Yep, high school grammar 101. It isn't that journalists don't know this, it is how they are trained. Shift obvious blame away from parties for objectivity until a verdict or deference to the status quo.
"was killed" is passive.
Yes, we all agree on that fact. The discussion progressed to two different commentors' active voice re-writes of the original sentence.
Both killed and died are active voice.
@apfelwoiSchoppen But functionally, the victim didn’t die on her own, she died as the direct result of the driver hitting her. For the purpose of accurately portraying who took an action and who was acted upon, it should emphasize the driving, not the dying.
The discussion was active voice vs passive voice, not functionality of active voice vs functionality of differently-worded active voice. They're both still active voice.
@PapaStevesy IMO active voice includes focusing the sentence on the subject that did the action, not the one that was acted upon but by all means let’s argue about grammatical definitions instead of the problem of motorists killing people and journalists normalizing it. 🙄
I mean, you're literally the one who started the argument, being dismissive and condescending about it now just makes you look like a sore loser.

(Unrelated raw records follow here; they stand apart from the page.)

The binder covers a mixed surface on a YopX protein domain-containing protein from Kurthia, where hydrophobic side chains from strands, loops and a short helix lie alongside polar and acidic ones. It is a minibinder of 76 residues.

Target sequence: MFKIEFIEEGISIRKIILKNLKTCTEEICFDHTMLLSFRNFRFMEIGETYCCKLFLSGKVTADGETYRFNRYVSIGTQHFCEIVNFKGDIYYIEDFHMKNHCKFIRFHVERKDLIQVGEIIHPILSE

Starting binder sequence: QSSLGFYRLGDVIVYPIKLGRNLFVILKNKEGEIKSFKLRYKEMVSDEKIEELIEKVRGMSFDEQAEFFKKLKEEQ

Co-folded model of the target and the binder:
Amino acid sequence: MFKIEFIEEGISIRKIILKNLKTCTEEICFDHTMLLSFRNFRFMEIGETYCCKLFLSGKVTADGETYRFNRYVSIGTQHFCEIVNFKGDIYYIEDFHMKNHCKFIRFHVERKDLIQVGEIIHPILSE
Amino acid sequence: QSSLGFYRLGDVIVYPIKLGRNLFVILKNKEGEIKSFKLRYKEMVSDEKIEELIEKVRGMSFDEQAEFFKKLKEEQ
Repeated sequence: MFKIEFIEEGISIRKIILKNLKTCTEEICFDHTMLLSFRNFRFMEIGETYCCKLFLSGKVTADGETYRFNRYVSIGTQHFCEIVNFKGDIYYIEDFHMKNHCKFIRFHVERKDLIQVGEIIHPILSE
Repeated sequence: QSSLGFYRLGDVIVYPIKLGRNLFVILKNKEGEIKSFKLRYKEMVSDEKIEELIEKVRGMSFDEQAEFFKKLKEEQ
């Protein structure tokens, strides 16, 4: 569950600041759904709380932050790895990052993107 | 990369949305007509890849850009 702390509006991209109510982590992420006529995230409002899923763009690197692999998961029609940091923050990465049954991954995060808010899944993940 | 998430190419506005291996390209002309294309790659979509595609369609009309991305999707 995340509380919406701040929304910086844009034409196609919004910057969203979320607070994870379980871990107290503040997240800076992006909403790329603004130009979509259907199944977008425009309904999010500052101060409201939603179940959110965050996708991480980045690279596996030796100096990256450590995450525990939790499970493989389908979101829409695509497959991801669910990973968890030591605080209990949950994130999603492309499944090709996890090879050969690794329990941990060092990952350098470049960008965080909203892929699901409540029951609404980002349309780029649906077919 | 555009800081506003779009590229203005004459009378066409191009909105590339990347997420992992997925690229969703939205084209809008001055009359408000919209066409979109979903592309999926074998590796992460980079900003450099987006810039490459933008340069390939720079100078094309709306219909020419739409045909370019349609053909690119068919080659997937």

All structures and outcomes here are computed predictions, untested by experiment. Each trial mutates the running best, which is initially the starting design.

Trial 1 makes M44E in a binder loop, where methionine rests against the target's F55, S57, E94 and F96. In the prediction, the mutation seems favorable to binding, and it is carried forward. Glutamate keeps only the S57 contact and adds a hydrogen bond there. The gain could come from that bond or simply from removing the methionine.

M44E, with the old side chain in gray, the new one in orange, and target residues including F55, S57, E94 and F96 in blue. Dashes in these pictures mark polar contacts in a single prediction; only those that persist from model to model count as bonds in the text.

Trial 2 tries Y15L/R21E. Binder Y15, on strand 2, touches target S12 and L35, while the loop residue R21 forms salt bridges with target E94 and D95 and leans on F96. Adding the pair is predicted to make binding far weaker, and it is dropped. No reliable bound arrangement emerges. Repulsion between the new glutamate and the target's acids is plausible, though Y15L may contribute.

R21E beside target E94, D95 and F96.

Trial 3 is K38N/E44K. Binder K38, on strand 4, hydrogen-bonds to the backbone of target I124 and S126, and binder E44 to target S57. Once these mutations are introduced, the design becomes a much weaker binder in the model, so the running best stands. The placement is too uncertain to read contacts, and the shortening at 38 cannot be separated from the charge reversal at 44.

You're the one doing that. Killed/died same difference, but I apologize for not using the same verb as the original quote for clarity.
"was killed" is passive.
Correct. I said killed.
Very interesting, thank you. I was wondering if that also happens in other countries. It is sadly the norm in Germany when reporting car accidents.

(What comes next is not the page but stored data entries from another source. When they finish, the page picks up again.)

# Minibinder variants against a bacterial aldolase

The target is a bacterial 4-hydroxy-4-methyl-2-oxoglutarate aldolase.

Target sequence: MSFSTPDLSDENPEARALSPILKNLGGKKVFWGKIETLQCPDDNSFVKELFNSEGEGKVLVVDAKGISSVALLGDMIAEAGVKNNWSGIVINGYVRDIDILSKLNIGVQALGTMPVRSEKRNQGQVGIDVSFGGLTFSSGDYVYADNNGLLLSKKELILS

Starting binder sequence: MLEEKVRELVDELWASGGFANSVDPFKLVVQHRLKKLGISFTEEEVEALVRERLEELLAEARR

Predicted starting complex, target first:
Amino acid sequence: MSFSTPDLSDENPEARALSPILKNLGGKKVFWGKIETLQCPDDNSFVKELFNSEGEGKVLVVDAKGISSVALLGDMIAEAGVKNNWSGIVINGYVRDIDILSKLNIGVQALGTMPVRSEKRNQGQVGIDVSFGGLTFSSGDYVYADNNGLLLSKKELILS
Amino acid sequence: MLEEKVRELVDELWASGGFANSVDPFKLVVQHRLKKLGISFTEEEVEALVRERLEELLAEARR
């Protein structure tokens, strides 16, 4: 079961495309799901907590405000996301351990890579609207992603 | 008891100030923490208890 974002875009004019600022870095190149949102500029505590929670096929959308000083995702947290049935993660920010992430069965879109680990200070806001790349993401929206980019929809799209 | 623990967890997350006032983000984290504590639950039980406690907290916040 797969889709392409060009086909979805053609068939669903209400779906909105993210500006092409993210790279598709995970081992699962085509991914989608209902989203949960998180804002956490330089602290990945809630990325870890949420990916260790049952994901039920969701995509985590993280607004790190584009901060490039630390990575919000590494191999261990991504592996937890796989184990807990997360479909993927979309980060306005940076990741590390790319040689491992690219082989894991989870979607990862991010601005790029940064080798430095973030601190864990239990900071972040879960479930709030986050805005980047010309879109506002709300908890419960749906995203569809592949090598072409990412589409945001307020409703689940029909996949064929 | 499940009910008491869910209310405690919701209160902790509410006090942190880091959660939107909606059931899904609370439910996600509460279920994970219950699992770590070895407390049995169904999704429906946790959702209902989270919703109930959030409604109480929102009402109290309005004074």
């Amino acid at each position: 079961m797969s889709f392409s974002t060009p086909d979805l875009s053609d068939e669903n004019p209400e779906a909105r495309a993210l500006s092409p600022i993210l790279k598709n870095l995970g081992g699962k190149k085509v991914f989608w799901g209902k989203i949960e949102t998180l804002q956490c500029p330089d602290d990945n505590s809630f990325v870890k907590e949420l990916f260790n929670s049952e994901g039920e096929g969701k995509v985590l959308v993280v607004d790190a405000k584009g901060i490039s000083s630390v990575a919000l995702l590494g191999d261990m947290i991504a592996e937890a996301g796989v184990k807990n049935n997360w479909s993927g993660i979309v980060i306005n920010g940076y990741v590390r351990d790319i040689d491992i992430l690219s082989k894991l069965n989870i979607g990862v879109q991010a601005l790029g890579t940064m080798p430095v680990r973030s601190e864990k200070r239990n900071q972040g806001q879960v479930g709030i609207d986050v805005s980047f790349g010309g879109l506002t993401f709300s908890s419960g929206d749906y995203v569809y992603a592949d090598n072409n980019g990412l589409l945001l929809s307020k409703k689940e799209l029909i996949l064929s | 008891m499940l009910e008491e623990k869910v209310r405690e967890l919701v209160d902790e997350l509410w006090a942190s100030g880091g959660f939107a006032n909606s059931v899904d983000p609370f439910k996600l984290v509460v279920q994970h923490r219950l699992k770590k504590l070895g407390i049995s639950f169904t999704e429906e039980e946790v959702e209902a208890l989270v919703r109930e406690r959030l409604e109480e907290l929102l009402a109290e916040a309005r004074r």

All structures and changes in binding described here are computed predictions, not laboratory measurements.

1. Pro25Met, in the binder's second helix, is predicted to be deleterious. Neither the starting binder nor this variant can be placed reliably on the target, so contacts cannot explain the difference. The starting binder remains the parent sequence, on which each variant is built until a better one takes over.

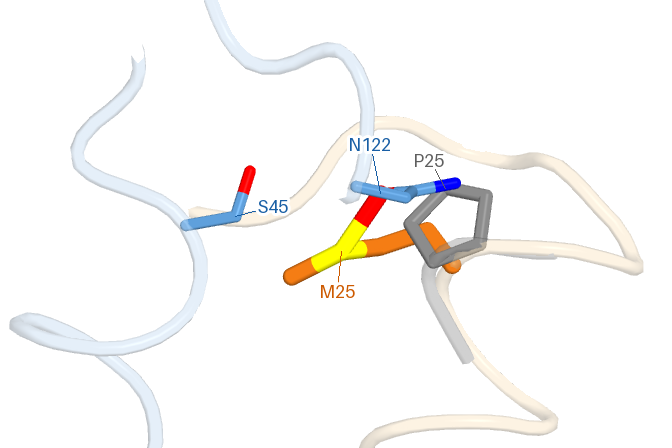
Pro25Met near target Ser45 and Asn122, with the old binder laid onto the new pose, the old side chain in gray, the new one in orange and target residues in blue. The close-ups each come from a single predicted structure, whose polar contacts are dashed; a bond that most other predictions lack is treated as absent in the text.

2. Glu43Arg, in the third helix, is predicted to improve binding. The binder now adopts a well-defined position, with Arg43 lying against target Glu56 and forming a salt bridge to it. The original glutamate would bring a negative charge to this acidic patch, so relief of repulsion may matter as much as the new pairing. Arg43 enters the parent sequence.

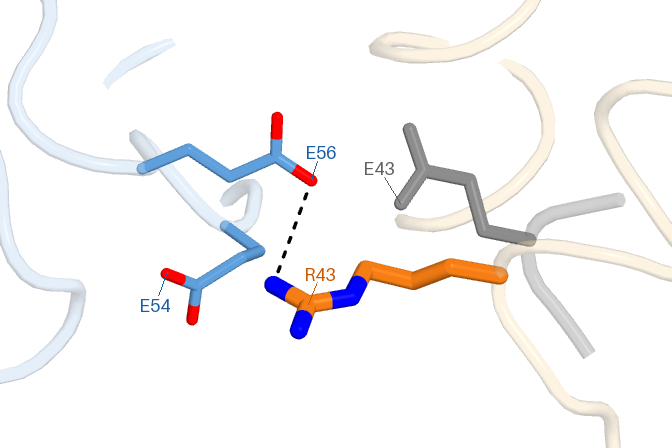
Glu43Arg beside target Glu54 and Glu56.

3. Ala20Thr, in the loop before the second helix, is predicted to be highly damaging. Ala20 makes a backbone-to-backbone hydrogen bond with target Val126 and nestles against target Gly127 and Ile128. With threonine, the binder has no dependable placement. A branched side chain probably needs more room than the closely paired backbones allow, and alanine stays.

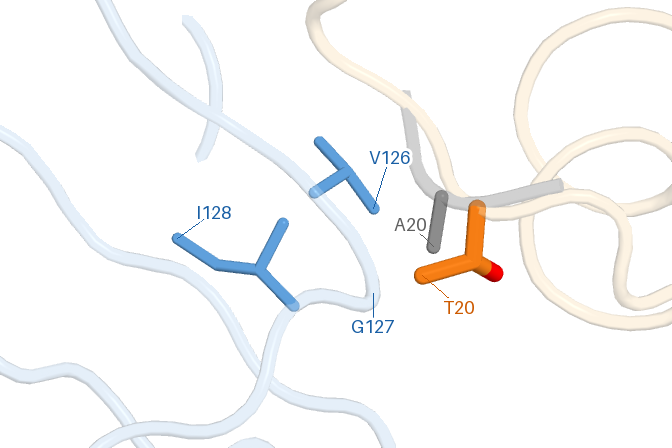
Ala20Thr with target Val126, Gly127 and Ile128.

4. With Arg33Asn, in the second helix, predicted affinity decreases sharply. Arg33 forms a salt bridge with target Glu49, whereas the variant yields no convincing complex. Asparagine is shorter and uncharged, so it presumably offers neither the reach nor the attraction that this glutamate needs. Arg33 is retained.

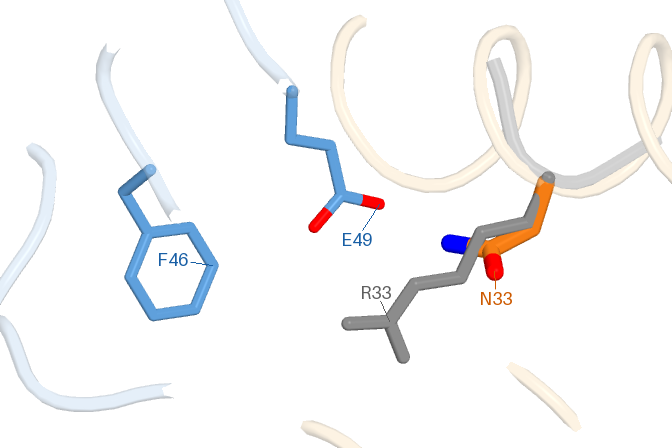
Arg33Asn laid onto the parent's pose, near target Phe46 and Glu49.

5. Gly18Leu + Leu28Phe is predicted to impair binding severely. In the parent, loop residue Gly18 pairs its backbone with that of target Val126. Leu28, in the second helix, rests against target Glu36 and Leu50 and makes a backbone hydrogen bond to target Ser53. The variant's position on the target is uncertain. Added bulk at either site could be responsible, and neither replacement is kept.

Upvote for a better headline and for n-browser translation
Even the word "accident" is part of that downplaying.
Somebody told me that at her hospital they don't say "accident" since it's always preventable. They say "collision"
"Negligence" works too.
The army shifted to this verbiage as well from “accidental discharge” to “negligent discharge” when at the clearing barrels or while on patrol.

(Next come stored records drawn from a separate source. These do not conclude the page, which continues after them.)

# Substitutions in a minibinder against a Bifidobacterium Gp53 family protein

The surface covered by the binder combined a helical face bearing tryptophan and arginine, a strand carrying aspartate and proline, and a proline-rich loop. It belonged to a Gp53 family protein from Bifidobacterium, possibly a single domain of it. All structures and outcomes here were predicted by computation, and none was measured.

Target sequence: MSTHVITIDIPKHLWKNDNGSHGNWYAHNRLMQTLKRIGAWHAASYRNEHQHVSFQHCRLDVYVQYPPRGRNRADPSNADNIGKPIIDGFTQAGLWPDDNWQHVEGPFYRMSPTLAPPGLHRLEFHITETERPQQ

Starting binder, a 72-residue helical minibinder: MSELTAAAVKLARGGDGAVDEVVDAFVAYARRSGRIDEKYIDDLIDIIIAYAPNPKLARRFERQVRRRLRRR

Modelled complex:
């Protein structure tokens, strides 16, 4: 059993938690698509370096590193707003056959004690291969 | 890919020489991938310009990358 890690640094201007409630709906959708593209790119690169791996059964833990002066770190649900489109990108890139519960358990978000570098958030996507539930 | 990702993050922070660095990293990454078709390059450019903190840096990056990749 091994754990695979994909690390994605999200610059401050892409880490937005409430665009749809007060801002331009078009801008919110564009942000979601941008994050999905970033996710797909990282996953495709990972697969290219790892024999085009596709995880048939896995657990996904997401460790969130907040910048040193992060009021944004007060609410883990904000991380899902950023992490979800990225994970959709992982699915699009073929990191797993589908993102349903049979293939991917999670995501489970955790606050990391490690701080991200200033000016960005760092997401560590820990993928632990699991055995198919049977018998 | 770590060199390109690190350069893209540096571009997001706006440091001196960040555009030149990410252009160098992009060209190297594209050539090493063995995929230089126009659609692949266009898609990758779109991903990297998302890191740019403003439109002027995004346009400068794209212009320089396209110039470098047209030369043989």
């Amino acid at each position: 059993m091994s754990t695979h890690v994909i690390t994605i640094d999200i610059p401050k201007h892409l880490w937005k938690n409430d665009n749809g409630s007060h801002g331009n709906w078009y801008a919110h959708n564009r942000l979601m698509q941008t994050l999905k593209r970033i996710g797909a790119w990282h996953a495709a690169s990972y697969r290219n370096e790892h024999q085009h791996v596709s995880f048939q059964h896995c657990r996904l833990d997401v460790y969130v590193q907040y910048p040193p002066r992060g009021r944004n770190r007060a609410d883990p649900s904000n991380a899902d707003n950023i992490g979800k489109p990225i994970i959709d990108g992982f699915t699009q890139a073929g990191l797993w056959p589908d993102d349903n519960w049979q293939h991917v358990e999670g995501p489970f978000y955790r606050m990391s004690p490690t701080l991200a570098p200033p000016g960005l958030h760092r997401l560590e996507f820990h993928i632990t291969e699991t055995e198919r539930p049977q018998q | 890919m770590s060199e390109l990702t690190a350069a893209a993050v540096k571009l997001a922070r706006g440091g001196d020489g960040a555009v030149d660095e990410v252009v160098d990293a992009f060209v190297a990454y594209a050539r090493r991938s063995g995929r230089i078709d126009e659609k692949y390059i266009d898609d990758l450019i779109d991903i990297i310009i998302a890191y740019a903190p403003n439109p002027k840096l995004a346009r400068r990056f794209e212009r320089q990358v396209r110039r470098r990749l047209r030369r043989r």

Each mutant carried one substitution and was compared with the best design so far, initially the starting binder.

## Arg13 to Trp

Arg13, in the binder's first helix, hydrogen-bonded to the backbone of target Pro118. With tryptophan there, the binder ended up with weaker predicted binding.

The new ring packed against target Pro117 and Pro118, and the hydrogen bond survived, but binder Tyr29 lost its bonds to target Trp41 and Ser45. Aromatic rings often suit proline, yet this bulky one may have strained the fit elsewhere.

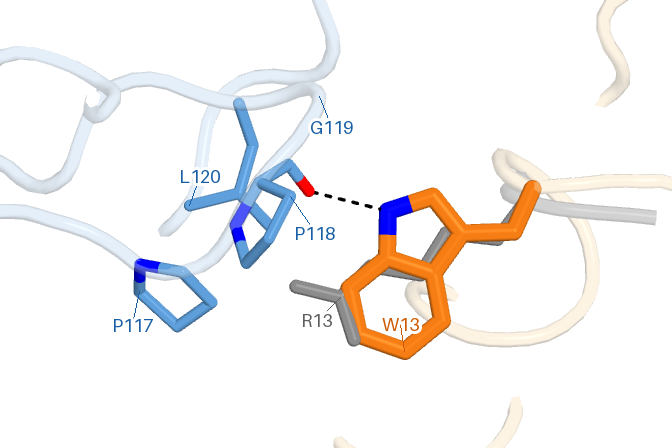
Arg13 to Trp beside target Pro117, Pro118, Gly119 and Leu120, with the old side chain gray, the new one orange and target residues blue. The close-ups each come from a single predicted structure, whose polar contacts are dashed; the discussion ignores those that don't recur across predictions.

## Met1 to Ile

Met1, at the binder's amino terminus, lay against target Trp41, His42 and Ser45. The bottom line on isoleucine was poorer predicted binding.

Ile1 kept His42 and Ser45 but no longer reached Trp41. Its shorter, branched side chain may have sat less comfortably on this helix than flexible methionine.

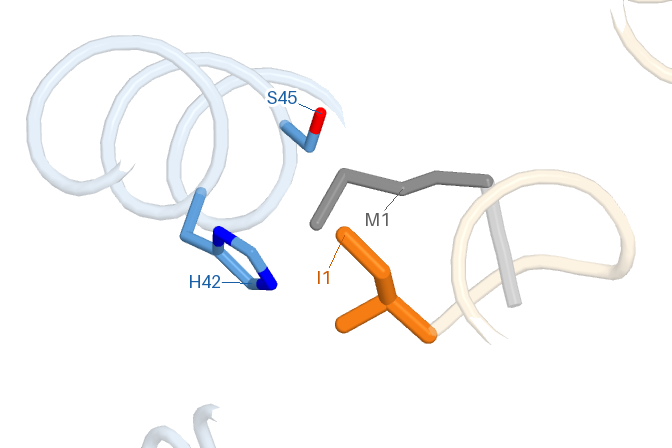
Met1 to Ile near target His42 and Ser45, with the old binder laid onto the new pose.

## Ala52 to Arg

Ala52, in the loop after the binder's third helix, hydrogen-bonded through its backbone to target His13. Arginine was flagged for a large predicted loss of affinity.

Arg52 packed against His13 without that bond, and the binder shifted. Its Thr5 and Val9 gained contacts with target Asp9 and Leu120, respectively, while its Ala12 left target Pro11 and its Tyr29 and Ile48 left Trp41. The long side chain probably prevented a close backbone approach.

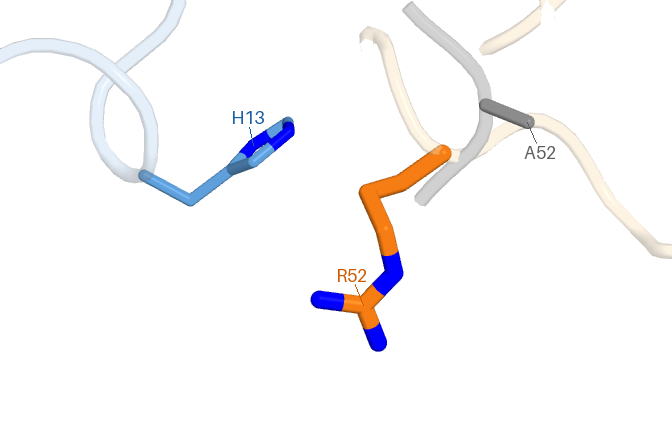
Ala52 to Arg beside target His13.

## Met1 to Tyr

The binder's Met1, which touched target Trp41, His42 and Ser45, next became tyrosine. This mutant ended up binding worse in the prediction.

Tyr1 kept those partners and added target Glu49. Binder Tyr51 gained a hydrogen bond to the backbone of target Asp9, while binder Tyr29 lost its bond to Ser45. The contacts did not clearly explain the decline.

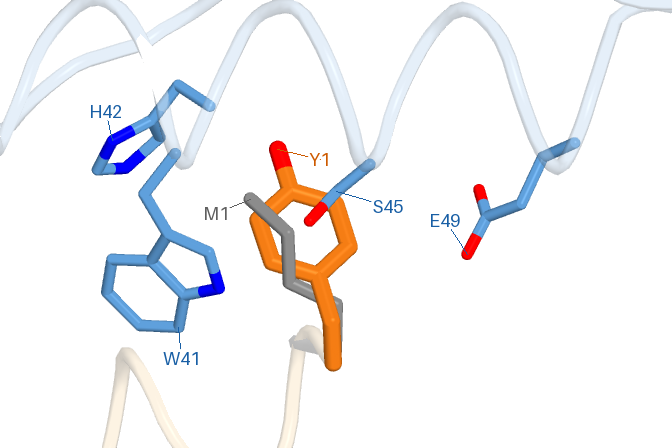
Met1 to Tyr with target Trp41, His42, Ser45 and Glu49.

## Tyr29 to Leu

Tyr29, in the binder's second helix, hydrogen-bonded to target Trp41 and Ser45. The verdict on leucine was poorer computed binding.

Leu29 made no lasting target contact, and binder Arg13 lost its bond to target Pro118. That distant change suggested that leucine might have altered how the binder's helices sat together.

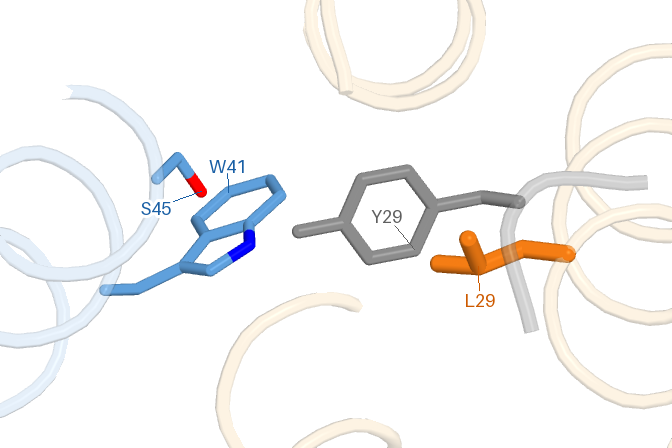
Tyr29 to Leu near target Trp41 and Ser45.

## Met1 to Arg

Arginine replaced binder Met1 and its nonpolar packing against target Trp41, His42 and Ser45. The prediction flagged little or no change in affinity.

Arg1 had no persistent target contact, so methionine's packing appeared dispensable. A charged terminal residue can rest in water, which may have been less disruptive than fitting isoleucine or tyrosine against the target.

Also increased the punishment, and it helped quite a bit in reducing the knuckleheads. No longer a “whoops! Mah bad”
I suspect the tone is used so they aren't sued for stuff. I understand it but I disagree on their usage of it.
"Car driver kills doctor on bicycle"
Works too, though more specific on assignment of judgment. Part of the point for me is to assign blame to the system in which we all must live.
“Car driver kills children's doctor on bicycle”
While I agree with the car centric aspect of this, you should read the article. The top bullets are more specific, and the driver may have had a medical incident.
Thanks, I did. Then I wrote the comment, copied the quote directly from the article. It is the first sentence of the article. I also said the cyclist died, made no indication that the person was "murdered" or anything.
That's a because there is no speculation that she was murdered. If the driver had a stroke, or some other medical incident, it would not be murder.